Текст книги "Похождения Вани Житного, или Волшебный мел"
Автор книги: Вероника Кунгурцева
Жанры:
Современная проза
,сообщить о нарушении
Текущая страница: 3 (всего у книги 24 страниц)
Глава 4. Неприятности
Но под утро пришлось Ване встать спозаранку – квасок, с вечера выпитый, давал о себе знать. Он неодетый выскочил на крыльцо, спустился во двор и, разделавшись со своими делишками, повернул было в избу – но вдруг какое‑то движение по ту сторону кольев, отделявших двор от огорода, насторожило его. Ваня, дрожа от холода, подбежал к забору, распахнул калитку – и увидел: лопата, оставленная им в огороде, сама, безо всякой сторонней помощи, копает землю. Воткнётся, отворотит шматок – перевернёт, потом за следующий, и всё ломти такие большущие, ровно какой здоровяк орудует. А никого не видать… И уж порядочно обработано земли – совсем не столько они с бабушкой вчера вскопали. Вдруг лопата приостановилась, повисла в воздухе – и с размаху вонзилась в землю. Ваня подождал – нет, лопата не шевелится, замерла, будто его учуяла. Он попятился – и бегом домой, хлопнул дверями в сенцы, потом входными, забрался к себе на полати – и укрылся одеялом с головой: зуб на зуб не попадает, вот сейчас бы в баньку‑то…
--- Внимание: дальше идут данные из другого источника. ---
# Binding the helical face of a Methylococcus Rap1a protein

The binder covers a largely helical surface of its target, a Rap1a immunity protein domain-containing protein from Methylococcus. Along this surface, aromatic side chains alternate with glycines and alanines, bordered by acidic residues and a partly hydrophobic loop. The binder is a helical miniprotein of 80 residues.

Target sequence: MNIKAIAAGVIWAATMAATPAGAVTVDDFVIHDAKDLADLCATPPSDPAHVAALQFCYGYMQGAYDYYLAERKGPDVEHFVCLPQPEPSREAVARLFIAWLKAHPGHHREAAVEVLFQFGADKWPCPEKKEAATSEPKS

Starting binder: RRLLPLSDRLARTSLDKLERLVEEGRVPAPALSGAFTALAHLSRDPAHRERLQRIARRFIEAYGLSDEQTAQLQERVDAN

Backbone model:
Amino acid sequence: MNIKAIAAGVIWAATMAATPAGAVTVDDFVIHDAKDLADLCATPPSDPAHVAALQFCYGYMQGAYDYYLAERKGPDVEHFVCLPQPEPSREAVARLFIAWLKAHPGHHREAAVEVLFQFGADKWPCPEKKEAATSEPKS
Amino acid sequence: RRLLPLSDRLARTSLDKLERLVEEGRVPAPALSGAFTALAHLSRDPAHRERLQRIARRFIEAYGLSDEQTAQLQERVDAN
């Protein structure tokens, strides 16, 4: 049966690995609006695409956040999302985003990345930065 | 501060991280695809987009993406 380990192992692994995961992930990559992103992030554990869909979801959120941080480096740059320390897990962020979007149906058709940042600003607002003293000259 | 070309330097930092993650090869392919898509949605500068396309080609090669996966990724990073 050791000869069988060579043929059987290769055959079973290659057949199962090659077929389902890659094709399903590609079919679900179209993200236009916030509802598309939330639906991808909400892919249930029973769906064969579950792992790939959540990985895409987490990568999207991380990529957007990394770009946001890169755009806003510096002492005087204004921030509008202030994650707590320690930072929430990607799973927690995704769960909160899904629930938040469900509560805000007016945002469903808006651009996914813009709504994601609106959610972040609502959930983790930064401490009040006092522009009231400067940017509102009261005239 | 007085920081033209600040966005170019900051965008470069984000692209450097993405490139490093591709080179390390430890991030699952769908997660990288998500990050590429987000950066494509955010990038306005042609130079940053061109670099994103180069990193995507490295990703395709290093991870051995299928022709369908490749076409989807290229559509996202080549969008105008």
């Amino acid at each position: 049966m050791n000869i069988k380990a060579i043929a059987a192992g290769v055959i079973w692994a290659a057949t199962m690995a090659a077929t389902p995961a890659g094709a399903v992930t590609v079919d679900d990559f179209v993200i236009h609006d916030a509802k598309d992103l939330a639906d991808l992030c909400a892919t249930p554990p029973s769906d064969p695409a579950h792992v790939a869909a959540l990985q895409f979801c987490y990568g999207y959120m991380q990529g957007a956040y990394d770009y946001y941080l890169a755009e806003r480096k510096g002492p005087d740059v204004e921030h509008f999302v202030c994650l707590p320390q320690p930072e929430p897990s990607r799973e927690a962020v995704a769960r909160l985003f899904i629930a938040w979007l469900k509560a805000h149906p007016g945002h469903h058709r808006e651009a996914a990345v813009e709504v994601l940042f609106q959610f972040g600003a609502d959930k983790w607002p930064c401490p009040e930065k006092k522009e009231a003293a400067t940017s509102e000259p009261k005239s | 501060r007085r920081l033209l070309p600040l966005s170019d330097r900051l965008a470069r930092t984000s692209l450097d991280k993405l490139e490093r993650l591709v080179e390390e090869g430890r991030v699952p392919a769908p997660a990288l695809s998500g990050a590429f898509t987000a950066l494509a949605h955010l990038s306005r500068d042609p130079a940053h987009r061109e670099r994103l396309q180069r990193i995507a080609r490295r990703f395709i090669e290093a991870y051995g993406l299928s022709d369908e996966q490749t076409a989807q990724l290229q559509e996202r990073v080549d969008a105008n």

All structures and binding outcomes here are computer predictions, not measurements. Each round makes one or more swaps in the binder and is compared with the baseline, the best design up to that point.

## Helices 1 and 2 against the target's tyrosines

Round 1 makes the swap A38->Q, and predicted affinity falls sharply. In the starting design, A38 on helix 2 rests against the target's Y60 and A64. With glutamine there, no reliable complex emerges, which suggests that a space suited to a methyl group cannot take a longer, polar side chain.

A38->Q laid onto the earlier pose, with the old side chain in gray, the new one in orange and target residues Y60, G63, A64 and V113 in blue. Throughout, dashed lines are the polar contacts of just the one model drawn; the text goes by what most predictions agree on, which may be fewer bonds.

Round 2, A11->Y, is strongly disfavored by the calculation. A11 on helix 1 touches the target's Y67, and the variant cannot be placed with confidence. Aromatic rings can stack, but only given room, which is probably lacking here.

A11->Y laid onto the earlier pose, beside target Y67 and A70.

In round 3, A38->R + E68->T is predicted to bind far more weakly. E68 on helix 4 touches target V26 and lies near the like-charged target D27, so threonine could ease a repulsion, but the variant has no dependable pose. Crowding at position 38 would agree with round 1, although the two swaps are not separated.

Проснувшись по второму разу, Ваня припомнил предутреннее происшествие – и оно показалось ему сном. Да ведь у Вани и привычки такой никогда не было – по ночам вставать. Но когда они с бабушкой отправились после завтрака в огород, земли было вскопано гораздо больше, чем вчера…
– Кто это тут копал‑то? – забросил Ваня удочку. – Вроде вчера меньше было вскопано…
– Кто‑кто – дед Пихто, – проворчала бабушка. – Кто нам с тобой вскопает? У нас работников‑то: ты да я да мы с тобой… Пока ты дрых – бабушка у тебя работала. Кто вскопал? И не стыдно ведь спрашивать!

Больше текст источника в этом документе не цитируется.